_Your assignment_: Go through the entries below and pick out every line with "Researcher".

*** Supplied records ***

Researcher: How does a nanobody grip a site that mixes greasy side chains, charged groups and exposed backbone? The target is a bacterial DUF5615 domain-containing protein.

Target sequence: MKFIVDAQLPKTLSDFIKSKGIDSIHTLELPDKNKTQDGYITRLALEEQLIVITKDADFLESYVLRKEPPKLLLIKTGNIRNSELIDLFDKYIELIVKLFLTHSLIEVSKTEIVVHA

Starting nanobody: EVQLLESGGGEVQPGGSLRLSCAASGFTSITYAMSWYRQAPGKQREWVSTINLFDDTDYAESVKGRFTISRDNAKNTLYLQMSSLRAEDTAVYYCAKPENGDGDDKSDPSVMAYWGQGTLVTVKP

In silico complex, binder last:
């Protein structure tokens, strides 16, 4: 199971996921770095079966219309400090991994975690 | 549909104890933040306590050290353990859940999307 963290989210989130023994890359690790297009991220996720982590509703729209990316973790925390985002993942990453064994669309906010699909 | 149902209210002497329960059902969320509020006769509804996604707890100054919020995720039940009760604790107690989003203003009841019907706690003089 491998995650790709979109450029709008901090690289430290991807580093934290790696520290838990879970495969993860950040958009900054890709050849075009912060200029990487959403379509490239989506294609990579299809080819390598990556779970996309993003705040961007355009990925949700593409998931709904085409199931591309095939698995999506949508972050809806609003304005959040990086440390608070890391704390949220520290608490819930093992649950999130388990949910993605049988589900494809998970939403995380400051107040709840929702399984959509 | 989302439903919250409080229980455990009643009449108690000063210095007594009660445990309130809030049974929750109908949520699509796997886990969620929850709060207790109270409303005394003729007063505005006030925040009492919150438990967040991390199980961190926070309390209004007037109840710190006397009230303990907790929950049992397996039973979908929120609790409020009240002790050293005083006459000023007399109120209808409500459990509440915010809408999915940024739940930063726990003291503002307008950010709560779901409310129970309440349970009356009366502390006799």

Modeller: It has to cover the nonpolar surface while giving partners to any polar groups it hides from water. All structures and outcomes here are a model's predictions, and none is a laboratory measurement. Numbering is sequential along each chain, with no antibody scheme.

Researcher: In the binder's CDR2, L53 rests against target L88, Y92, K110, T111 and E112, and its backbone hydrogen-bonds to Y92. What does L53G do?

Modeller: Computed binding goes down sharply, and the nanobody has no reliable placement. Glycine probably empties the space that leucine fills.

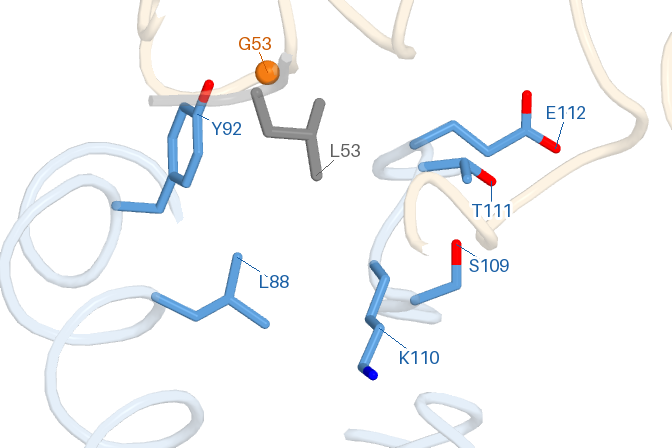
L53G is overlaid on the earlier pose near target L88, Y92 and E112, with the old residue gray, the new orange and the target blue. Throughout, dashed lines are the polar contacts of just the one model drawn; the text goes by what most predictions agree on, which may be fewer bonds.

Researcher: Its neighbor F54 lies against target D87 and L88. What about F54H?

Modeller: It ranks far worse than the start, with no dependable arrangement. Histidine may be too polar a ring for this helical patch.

*** End of Supplied records ***

_Answer to this exercise_:
Researcher: How does a nanobody grip a site that mixes greasy side chains, charged groups and exposed backbone? The target is a bacterial DUF5615 domain-containing protein.
Researcher: In the binder's CDR2, L53 rests against target L88, Y92, K110, T111 and E112, and its backbone hydrogen-bonds to Y92. What does L53G do?
Researcher: Its neighbor F54 lies against target D87 and L88. What about F54H?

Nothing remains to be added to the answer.